-- PROBLEM DESCRIPTION --
Word for word, transcribe the lines below and drop the pictures.

RECORDS FOR THE TASK below:

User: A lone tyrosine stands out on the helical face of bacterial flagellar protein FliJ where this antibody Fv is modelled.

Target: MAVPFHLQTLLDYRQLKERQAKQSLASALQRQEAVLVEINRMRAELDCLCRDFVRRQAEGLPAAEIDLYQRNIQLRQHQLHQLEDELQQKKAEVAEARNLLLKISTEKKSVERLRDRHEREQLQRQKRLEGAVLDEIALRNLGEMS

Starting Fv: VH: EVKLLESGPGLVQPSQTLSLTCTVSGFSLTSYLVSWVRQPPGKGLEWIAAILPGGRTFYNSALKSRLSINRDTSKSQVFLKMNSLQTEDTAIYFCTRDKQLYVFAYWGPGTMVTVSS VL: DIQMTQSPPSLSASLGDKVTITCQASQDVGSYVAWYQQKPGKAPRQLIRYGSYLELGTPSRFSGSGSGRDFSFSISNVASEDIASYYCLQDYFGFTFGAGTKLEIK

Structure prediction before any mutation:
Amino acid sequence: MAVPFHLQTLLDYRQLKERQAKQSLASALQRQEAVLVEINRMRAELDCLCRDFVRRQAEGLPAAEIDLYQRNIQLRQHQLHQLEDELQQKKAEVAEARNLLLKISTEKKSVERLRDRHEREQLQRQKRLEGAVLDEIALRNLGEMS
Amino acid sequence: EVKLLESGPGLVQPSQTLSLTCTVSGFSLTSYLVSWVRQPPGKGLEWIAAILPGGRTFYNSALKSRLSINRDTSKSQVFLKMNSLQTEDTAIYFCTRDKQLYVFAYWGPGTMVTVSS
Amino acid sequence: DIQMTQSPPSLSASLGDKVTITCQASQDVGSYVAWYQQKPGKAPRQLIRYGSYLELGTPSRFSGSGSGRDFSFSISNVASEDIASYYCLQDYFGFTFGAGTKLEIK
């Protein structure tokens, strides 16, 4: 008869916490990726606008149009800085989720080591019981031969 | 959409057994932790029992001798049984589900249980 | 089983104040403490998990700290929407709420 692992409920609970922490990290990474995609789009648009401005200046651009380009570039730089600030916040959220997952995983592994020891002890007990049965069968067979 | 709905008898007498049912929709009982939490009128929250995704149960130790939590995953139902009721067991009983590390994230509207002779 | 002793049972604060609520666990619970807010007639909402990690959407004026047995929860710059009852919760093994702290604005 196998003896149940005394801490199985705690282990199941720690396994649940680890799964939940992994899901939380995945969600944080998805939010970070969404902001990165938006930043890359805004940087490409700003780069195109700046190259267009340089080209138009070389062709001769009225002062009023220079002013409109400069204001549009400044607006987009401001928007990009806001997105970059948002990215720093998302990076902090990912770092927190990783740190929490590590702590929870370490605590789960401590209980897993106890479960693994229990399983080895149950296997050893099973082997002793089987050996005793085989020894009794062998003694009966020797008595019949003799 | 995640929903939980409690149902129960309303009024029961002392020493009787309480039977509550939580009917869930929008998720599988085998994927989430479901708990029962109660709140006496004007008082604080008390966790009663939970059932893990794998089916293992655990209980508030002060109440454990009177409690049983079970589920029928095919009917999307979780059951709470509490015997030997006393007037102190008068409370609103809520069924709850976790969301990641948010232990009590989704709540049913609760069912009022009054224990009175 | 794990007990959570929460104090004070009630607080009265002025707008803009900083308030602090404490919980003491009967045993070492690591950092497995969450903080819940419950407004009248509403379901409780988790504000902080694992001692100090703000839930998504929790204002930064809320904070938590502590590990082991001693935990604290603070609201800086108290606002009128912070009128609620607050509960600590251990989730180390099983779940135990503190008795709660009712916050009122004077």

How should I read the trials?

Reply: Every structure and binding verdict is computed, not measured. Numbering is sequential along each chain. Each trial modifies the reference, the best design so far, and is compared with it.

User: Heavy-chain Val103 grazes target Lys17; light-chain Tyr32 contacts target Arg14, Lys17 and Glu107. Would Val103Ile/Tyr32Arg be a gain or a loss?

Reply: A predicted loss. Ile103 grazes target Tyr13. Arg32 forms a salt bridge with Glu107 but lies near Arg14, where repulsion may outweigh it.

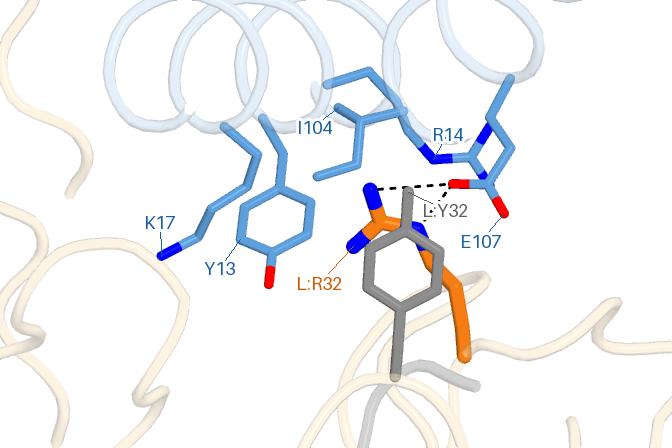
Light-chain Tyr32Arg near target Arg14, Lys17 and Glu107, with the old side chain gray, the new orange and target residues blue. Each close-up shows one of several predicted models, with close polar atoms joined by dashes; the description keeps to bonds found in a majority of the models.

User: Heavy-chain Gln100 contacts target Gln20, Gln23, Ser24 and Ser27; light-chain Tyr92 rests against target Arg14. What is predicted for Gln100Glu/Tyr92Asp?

End of RECORDS FOR THE TASK.

-- PROBLEM SOLUTION --
User: A lone tyrosine stands out on the helical face of bacterial flagellar protein FliJ where this antibody Fv is modelled.

Target: MAVPFHLQTLLDYRQLKERQAKQSLASALQRQEAVLVEINRMRAELDCLCRDFVRRQAEGLPAAEIDLYQRNIQLRQHQLHQLEDELQQKKAEVAEARNLLLKISTEKKSVERLRDRHEREQLQRQKRLEGAVLDEIALRNLGEMS

Starting Fv: VH: EVKLLESGPGLVQPSQTLSLTCTVSGFSLTSYLVSWVRQPPGKGLEWIAAILPGGRTFYNSALKSRLSINRDTSKSQVFLKMNSLQTEDTAIYFCTRDKQLYVFAYWGPGTMVTVSS VL: DIQMTQSPPSLSASLGDKVTITCQASQDVGSYVAWYQQKPGKAPRQLIRYGSYLELGTPSRFSGSGSGRDFSFSISNVASEDIASYYCLQDYFGFTFGAGTKLEIK

Structure prediction before any mutation:
Amino acid sequence: MAVPFHLQTLLDYRQLKERQAKQSLASALQRQEAVLVEINRMRAELDCLCRDFVRRQAEGLPAAEIDLYQRNIQLRQHQLHQLEDELQQKKAEVAEARNLLLKISTEKKSVERLRDRHEREQLQRQKRLEGAVLDEIALRNLGEMS
Amino acid sequence: EVKLLESGPGLVQPSQTLSLTCTVSGFSLTSYLVSWVRQPPGKGLEWIAAILPGGRTFYNSALKSRLSINRDTSKSQVFLKMNSLQTEDTAIYFCTRDKQLYVFAYWGPGTMVTVSS
Amino acid sequence: DIQMTQSPPSLSASLGDKVTITCQASQDVGSYVAWYQQKPGKAPRQLIRYGSYLELGTPSRFSGSGSGRDFSFSISNVASEDIASYYCLQDYFGFTFGAGTKLEIK
């Protein structure tokens, strides 16, 4: 008869916490990726606008149009800085989720080591019981031969 | 959409057994932790029992001798049984589900249980 | 089983104040403490998990700290929407709420 692992409920609970922490990290990474995609789009648009401005200046651009380009570039730089600030916040959220997952995983592994020891002890007990049965069968067979 | 709905008898007498049912929709009982939490009128929250995704149960130790939590995953139902009721067991009983590390994230509207002779 | 002793049972604060609520666990619970807010007639909402990690959407004026047995929860710059009852919760093994702290604005 196998003896149940005394801490199985705690282990199941720690396994649940680890799964939940992994899901939380995945969600944080998805939010970070969404902001990165938006930043890359805004940087490409700003780069195109700046190259267009340089080209138009070389062709001769009225002062009023220079002013409109400069204001549009400044607006987009401001928007990009806001997105970059948002990215720093998302990076902090990912770092927190990783740190929490590590702590929870370490605590789960401590209980897993106890479960693994229990399983080895149950296997050893099973082997002793089987050996005793085989020894009794062998003694009966020797008595019949003799 | 995640929903939980409690149902129960309303009024029961002392020493009787309480039977509550939580009917869930929008998720599988085998994927989430479901708990029962109660709140006496004007008082604080008390966790009663939970059932893990794998089916293992655990209980508030002060109440454990009177409690049983079970589920029928095919009917999307979780059951709470509490015997030997006393007037102190008068409370609103809520069924709850976790969301990641948010232990009590989704709540049913609760069912009022009054224990009175 | 794990007990959570929460104090004070009630607080009265002025707008803009900083308030602090404490919980003491009967045993070492690591950092497995969450903080819940419950407004009248509403379901409780988790504000902080694992001692100090703000839930998504929790204002930064809320904070938590502590590990082991001693935990604290603070609201800086108290606002009128912070009128609620607050509960600590251990989730180390099983779940135990503190008795709660009712916050009122004077």

How should I read the trials?

Reply: Every structure and binding verdict is computed, not measured. Numbering is sequential along each chain. Each trial modifies the reference, the best design so far, and is compared with it.

User: Heavy-chain Val103 grazes target Lys17; light-chain Tyr32 contacts target Arg14, Lys17 and Glu107. Would Val103Ile/Tyr32Arg be a gain or a loss?

Reply: A predicted loss. Ile103 grazes target Tyr13. Arg32 forms a salt bridge with Glu107 but lies near Arg14, where repulsion may outweigh it.

Light-chain Tyr32Arg near target Arg14, Lys17 and Glu107, with the old side chain gray, the new orange and target residues blue. Each close-up shows one of several predicted models, with close polar atoms joined by dashes; the description keeps to bonds found in a majority of the models.

User: Heavy-chain Gln100 contacts target Gln20, Gln23, Ser24 and Ser27; light-chain Tyr92 rests against target Arg14. What is predicted for Gln100Glu/Tyr92Asp?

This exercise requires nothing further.